[Data excerpts]
◆ ◆ ◆
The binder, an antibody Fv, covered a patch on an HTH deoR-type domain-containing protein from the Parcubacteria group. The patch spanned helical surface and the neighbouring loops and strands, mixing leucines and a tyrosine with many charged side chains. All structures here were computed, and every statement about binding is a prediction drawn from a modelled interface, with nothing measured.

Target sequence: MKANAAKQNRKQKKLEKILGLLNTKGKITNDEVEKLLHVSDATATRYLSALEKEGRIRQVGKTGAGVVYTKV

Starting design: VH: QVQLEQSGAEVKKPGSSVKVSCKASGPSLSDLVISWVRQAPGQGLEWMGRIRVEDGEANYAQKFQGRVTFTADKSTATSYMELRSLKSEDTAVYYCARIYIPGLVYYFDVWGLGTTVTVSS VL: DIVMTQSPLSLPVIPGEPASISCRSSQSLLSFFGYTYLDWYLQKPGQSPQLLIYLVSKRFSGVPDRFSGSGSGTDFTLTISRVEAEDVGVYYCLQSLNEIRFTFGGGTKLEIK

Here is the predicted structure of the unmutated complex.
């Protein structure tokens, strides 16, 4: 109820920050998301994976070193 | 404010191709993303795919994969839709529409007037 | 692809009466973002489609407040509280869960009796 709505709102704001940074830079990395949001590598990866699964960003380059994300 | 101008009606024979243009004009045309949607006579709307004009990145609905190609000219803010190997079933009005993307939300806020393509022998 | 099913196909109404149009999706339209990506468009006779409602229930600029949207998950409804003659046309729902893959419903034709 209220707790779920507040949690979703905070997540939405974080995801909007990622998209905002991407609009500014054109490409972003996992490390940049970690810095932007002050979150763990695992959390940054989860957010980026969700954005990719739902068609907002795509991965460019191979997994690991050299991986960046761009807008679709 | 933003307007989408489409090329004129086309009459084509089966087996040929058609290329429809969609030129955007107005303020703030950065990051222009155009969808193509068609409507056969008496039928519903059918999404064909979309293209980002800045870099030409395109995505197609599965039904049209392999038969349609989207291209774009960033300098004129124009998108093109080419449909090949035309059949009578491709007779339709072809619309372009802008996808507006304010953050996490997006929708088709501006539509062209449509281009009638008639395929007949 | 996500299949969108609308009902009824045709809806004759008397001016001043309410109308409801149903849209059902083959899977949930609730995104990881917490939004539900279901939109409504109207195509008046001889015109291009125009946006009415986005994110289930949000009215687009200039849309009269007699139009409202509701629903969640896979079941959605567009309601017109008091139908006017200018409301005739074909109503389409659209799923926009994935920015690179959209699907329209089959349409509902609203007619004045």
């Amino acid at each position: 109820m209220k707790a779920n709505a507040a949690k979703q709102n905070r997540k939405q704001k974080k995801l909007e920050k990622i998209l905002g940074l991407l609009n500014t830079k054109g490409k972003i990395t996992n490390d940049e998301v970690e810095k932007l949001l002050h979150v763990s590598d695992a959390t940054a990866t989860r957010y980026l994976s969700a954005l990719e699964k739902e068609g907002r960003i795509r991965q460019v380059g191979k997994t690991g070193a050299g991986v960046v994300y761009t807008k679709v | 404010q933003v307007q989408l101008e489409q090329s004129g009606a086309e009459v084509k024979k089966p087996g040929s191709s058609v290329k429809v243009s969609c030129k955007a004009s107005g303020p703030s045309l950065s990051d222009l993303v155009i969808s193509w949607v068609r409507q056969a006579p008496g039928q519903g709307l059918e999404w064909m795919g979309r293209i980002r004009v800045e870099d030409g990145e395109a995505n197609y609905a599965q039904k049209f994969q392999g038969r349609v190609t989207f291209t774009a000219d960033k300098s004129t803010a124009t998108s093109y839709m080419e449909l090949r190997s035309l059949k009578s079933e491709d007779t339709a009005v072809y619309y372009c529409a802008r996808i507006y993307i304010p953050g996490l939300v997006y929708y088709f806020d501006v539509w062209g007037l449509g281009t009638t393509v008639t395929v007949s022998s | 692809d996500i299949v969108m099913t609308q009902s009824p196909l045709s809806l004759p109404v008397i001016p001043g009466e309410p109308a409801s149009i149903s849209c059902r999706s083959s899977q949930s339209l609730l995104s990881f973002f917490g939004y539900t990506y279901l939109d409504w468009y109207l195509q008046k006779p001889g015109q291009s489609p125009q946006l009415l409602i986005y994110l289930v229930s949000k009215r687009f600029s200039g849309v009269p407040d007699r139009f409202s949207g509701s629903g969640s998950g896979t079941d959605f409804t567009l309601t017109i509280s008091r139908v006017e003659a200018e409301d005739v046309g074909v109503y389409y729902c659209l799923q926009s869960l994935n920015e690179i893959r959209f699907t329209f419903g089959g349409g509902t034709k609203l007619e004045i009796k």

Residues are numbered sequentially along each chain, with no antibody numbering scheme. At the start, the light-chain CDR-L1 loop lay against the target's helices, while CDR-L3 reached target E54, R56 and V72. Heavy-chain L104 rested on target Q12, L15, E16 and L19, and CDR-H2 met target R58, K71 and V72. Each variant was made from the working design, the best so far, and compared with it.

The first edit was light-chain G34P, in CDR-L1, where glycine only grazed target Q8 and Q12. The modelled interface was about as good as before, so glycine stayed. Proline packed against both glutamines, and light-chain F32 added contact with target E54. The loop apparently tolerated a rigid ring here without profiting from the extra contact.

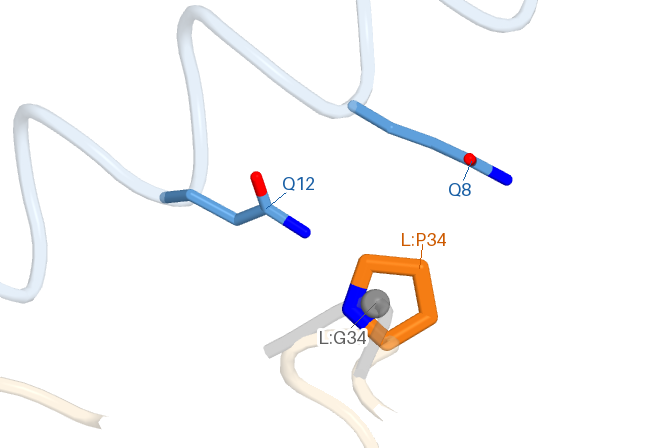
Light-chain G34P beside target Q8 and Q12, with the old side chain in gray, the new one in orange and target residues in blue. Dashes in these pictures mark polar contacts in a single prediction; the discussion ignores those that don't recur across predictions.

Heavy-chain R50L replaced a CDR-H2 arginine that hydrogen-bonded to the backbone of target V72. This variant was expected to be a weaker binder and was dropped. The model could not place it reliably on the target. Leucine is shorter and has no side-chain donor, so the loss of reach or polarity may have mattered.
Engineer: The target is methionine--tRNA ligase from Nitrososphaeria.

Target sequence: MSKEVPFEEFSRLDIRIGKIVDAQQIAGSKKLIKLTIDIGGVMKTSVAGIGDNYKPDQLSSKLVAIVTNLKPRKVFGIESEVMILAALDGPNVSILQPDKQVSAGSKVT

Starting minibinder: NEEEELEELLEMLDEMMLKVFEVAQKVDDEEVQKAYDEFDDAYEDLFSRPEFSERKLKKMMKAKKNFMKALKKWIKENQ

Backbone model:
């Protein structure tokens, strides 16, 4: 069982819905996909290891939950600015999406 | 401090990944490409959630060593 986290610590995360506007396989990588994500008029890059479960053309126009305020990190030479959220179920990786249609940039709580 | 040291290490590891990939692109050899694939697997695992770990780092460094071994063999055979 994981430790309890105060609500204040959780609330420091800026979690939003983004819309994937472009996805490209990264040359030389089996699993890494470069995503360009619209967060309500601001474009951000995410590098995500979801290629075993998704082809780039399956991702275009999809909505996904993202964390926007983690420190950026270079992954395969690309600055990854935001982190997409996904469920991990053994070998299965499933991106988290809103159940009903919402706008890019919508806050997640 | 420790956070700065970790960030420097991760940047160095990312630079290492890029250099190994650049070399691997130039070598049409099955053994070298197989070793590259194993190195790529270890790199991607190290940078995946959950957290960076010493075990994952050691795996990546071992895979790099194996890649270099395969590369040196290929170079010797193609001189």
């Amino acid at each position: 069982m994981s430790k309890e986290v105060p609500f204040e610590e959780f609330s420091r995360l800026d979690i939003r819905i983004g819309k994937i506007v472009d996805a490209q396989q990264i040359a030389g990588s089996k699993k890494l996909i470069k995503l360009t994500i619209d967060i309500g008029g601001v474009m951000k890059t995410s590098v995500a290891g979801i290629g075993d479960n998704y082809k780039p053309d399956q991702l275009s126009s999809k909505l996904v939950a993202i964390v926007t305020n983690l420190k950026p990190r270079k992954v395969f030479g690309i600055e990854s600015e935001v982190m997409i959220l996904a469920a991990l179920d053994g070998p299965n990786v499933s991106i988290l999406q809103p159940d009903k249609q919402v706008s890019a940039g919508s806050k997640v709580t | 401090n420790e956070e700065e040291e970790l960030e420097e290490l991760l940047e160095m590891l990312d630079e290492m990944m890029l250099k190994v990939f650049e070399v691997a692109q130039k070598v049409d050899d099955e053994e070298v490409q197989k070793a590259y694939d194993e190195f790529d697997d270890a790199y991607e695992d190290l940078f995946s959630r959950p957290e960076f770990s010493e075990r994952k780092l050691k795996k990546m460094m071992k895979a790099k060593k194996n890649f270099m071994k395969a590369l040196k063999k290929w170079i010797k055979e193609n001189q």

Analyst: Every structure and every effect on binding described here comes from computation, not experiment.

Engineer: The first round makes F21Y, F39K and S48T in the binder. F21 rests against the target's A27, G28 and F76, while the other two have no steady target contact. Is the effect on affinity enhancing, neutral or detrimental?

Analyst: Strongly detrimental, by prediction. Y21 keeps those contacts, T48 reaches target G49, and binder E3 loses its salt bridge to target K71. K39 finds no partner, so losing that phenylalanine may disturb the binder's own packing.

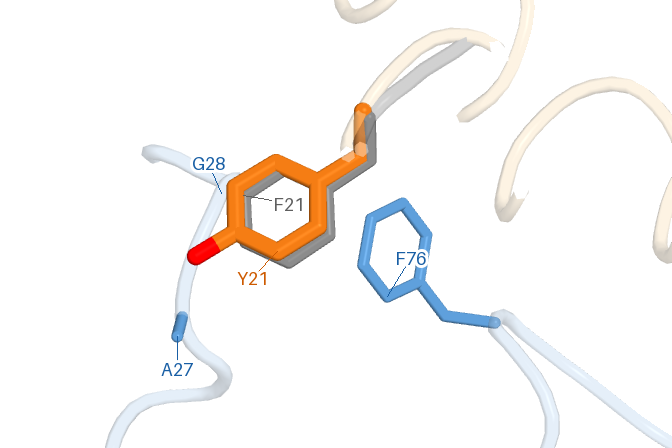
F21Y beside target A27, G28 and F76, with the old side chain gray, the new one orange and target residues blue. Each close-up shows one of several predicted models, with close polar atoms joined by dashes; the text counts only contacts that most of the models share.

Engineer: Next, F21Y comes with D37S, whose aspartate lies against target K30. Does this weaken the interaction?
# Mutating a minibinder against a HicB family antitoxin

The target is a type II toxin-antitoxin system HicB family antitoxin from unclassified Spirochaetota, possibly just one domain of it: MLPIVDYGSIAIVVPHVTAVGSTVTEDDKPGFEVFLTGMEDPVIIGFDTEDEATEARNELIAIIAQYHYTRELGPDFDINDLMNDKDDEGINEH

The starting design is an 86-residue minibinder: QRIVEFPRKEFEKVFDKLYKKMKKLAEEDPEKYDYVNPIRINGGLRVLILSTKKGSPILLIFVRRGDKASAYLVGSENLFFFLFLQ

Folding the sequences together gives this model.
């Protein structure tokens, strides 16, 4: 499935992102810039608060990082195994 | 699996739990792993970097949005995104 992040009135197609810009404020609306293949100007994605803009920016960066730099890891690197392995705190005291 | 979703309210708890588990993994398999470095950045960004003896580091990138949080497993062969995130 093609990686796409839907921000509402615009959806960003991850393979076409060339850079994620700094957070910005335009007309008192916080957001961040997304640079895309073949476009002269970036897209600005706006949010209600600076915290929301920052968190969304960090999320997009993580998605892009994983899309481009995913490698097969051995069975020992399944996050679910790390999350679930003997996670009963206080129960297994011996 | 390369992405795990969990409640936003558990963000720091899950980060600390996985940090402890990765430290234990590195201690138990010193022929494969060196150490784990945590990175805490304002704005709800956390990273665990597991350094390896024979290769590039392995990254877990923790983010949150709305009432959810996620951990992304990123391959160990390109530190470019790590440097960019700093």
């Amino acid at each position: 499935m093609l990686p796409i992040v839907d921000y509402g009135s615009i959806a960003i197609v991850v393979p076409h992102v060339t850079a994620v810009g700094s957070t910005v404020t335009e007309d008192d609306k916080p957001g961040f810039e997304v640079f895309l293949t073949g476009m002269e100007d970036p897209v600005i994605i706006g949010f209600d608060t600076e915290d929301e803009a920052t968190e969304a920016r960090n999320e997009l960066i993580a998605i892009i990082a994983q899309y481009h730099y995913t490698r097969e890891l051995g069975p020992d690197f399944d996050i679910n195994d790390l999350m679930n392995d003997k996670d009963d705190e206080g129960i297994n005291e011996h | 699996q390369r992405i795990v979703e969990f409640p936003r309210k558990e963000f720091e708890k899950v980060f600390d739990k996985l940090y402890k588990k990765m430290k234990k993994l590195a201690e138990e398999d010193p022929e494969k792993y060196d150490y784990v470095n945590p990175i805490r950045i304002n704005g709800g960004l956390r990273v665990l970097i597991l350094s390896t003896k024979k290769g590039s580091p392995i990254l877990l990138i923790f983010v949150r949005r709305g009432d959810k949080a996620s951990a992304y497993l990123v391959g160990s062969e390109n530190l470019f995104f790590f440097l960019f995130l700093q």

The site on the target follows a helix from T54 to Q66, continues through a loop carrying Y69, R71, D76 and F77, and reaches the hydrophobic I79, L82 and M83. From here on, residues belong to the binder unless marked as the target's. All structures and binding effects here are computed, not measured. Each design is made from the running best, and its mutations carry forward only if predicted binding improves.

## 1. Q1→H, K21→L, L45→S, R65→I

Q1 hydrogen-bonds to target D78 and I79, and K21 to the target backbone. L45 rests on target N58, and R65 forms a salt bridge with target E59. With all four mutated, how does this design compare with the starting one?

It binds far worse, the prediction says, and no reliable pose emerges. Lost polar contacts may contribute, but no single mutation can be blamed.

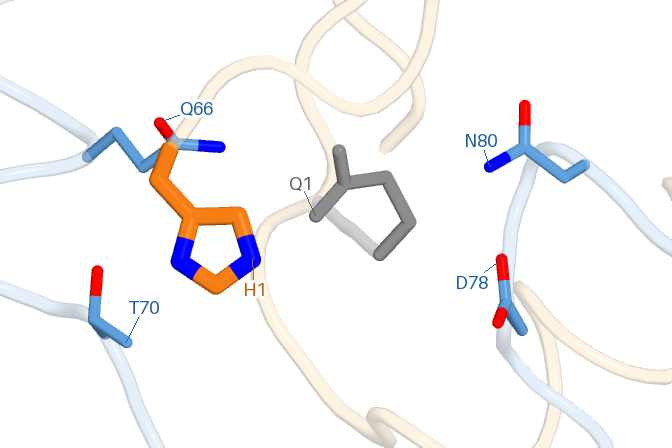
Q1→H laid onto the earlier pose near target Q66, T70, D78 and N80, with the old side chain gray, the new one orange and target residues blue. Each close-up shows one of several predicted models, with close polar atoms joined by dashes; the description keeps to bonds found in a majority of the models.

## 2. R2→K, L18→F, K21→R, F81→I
◆ ◆ ◆
TO DO:
How many lines in the entries contain the string "minibinder"? Give the number only.

THE ANSWER:
3